Most days I walk along the bank - or should that be The Bank - at Overy.  For the uninitiated this is the earth bank constructed to stop the North Sea having its wicked way with the grazing land between the coast road and the Saltmarsh and thus to protect the soft underbelly of North Norfolk.

On the face of it, it's not that remarkable. It's level, there isn't much variety in the view or the vegetation, and there aren't many opportunities to vary your route. What is remarkable is the light and the tidal variations. Not a day goes past that I don't bless the good fortune that allows me to live, work and walk here.

To start with I used to take a camera with me but more recently I have realised that the technology in my phone is more than capable of capturing the wonder of my daily perambulations. As some will know many of these images find their way onto the Overy Harbour Trust Facebook page, where apparently they are viewed by - to me anyway - astounding numbers of people. Last week nearly 600 people apparently looked at this photo.

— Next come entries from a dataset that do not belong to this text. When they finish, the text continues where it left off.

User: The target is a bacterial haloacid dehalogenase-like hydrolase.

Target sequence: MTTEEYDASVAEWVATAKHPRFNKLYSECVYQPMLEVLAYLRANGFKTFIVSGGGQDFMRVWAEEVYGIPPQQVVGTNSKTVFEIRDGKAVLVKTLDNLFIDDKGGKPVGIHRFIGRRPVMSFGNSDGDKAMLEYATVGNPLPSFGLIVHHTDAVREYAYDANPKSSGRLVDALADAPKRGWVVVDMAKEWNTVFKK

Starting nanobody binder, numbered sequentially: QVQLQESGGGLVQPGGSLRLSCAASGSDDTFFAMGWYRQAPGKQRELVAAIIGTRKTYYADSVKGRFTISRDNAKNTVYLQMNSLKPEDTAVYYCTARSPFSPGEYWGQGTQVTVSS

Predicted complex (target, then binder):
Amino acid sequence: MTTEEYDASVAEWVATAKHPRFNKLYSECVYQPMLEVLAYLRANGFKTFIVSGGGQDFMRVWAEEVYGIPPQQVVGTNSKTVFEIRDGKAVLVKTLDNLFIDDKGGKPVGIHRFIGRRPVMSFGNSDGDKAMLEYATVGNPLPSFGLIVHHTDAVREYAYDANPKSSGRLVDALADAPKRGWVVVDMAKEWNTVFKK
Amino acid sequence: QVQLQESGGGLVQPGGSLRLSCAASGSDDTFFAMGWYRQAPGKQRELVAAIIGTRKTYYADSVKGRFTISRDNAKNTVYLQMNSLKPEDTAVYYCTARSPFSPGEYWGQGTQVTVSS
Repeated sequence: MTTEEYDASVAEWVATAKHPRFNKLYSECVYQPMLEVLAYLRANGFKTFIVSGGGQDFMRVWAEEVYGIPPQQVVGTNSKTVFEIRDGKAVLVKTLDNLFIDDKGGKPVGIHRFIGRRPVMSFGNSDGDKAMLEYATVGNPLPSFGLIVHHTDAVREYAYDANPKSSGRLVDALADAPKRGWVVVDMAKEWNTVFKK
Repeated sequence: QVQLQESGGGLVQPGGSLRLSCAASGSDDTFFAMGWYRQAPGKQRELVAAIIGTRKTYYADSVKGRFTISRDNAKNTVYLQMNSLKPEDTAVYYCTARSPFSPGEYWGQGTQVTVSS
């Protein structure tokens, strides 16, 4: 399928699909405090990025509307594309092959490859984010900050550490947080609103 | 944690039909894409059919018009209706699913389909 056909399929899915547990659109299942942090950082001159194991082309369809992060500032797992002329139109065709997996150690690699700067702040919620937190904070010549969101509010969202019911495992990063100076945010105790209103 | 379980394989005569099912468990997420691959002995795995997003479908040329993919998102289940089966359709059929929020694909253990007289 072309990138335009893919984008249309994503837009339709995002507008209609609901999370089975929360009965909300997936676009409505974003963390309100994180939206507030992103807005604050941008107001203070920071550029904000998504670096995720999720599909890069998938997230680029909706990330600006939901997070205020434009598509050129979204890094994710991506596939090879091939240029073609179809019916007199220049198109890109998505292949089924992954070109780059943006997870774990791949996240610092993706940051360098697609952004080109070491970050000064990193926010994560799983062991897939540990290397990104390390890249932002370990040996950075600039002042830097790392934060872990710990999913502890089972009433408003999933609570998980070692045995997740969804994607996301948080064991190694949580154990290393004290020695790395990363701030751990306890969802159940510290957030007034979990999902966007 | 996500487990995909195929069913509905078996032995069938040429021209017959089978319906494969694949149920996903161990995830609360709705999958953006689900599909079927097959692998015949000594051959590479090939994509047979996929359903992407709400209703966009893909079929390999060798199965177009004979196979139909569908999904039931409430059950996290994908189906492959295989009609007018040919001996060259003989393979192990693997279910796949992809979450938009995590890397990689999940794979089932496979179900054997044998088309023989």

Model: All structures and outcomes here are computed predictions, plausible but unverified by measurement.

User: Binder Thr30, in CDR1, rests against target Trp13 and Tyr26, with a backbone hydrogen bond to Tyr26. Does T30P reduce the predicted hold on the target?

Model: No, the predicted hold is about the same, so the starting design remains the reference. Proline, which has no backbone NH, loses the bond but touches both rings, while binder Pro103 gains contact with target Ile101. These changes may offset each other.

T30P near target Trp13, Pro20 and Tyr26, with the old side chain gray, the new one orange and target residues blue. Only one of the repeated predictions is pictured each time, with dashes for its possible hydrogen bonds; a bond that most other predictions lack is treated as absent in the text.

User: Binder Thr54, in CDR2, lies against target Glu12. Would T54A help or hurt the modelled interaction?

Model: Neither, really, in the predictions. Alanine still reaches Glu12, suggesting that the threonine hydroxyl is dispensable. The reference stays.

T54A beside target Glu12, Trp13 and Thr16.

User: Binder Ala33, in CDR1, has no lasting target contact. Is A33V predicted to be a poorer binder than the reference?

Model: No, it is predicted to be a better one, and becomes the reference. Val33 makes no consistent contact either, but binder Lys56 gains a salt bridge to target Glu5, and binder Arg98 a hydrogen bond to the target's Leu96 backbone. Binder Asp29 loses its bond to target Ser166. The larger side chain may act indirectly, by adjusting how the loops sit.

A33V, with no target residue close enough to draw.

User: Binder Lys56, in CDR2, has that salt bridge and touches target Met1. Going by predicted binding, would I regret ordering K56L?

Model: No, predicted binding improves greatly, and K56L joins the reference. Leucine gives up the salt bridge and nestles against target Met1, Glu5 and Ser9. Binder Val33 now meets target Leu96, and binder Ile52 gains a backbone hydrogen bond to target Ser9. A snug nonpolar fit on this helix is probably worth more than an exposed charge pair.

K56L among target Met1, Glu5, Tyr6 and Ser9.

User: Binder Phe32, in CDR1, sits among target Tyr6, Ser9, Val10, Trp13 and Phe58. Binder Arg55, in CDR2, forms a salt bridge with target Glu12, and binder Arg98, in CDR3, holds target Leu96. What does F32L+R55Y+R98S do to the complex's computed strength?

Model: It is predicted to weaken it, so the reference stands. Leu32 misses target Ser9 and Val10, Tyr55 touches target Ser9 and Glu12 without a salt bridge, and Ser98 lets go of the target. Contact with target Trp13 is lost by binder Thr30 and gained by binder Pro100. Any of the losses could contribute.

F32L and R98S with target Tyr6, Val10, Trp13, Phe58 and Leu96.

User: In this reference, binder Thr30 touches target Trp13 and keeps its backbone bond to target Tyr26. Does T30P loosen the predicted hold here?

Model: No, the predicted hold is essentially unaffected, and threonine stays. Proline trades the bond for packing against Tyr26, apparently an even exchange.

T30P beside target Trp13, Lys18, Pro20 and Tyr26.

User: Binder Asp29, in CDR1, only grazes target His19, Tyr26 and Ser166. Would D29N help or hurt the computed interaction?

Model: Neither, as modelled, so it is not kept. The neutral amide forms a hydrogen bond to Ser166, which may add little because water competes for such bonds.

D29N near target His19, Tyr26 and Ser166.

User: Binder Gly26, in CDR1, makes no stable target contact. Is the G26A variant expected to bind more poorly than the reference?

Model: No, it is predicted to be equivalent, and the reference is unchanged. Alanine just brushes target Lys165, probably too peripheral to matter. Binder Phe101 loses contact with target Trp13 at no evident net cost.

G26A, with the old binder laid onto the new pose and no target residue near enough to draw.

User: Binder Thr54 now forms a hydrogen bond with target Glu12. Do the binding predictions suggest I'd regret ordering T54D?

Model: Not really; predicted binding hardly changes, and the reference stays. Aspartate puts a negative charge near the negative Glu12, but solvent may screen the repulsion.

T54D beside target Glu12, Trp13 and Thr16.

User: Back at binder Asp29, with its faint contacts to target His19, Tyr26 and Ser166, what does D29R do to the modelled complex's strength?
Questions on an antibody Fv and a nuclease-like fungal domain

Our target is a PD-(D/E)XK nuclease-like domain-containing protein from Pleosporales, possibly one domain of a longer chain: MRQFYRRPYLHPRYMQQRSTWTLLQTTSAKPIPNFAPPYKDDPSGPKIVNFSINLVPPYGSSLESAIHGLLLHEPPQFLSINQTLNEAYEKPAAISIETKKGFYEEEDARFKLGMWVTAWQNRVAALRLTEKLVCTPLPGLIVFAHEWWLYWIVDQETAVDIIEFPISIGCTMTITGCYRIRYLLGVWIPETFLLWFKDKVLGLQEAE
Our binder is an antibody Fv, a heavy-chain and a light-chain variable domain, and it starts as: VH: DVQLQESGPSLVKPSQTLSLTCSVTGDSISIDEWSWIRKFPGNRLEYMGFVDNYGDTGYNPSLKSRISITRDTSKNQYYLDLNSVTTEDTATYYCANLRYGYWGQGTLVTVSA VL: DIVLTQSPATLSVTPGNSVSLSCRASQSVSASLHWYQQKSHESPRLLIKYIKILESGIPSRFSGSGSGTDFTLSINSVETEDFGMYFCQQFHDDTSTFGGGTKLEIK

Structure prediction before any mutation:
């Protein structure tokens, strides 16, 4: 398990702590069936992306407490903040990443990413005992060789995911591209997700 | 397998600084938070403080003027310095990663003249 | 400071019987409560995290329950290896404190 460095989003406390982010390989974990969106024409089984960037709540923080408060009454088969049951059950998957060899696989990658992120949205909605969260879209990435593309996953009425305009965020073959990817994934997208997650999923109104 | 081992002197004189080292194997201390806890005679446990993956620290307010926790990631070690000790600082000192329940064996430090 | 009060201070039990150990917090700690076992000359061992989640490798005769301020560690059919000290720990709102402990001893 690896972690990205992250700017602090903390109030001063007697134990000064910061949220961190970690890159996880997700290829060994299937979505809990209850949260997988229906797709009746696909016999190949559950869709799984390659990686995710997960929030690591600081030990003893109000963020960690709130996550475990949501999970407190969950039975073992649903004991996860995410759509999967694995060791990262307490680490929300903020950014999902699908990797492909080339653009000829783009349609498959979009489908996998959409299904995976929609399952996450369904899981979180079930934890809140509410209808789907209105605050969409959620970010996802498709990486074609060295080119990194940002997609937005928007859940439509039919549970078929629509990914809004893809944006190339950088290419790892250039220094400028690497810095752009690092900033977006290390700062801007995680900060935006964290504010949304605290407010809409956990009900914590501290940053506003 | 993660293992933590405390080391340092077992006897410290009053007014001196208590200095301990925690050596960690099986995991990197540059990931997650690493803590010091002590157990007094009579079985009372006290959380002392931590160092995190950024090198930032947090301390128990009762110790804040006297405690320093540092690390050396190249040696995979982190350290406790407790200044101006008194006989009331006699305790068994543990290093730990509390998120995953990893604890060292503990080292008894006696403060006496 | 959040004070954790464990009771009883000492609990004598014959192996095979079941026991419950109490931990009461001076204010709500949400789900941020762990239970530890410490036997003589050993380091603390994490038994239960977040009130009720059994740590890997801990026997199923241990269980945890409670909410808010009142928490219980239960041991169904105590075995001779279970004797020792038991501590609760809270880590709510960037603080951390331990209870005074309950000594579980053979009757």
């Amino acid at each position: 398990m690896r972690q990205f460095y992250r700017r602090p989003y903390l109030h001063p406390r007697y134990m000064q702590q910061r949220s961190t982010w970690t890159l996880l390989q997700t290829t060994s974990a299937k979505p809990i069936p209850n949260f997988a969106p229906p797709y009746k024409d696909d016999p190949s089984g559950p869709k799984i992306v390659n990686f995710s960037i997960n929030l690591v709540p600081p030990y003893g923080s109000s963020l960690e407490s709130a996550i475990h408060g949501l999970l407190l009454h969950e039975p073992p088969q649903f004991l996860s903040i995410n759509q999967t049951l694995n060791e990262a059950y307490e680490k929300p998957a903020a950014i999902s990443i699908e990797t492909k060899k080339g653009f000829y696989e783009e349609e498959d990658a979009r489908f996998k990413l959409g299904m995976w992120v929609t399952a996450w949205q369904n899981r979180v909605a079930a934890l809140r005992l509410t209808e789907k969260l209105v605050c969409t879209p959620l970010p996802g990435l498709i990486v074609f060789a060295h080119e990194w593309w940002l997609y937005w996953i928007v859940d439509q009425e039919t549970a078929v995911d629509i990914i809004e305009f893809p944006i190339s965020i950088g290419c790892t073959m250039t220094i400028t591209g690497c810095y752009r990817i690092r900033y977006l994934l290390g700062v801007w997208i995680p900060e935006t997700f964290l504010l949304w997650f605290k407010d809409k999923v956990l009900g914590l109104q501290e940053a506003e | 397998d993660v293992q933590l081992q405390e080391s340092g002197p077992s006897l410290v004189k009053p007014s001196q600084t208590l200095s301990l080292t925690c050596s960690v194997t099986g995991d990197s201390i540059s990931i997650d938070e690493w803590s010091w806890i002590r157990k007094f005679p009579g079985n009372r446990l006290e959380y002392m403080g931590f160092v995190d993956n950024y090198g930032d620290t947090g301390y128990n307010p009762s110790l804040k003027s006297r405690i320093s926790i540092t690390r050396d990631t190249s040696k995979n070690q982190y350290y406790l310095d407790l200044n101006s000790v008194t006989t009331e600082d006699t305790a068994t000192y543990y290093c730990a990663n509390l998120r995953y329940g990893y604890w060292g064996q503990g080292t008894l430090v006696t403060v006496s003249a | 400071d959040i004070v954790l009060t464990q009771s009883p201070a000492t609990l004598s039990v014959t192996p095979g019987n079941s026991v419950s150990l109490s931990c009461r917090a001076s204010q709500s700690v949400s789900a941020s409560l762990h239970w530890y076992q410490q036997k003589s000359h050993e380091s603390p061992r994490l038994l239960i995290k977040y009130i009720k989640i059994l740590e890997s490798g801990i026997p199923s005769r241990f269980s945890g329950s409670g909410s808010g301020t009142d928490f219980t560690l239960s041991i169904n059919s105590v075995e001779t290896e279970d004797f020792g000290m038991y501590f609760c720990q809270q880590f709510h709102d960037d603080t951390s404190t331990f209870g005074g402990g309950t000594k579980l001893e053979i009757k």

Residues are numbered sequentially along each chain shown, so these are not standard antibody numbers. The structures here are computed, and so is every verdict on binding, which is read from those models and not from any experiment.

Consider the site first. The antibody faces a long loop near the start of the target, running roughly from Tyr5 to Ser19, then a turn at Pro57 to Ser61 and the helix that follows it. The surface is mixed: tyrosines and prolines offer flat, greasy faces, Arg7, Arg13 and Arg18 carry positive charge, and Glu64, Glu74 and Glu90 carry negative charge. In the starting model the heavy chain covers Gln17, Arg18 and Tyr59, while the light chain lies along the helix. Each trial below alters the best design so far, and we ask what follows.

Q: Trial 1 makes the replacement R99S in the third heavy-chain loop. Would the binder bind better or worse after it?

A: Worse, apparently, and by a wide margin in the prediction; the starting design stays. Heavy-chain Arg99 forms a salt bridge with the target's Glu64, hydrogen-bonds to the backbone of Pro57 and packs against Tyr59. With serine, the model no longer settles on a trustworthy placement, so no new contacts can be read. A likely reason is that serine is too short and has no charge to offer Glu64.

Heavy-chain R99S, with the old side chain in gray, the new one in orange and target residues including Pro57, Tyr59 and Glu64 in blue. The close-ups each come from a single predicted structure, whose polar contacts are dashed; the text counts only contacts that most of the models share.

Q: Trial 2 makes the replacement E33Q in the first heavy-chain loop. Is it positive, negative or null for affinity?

Who are these people and how do they come to be interested in Overy? I shall never know.


It's a sunset and it's a good sky, but it's far from unique. It happens most days. As I noted earlier in the year there is something about the location that seems to ensure even on the most unlikely of days something wonderful happens to the light or the weather.  And there has been quite a bit of that over the last ten days or so.

St.Jude was a bit of a damp squib in this bit of Norfolk at least. But even before that, my walks have varied from calm warm evenings that would have been unremarkable in June, to cold, very wet and very windy, but all none the worse for it. As has often been said, there isn't bad weather, just the wrong clothes.

Returning to St.Jude - who I feel would benefit from a new agent - in this little corner of Norfolk he turned out to be briefly torrential, with an inch or so of rain in a couple of hours (according to my rain gauge)  and was accompanied by squally winds and very rapid changes of wind direction and pressure. But it is Norfolk, it is on the coast and it is late October. And as - accurately - predicted it mostly happened in little more than 3 hours. By sunset we were back to reassuringly calm and beautiful.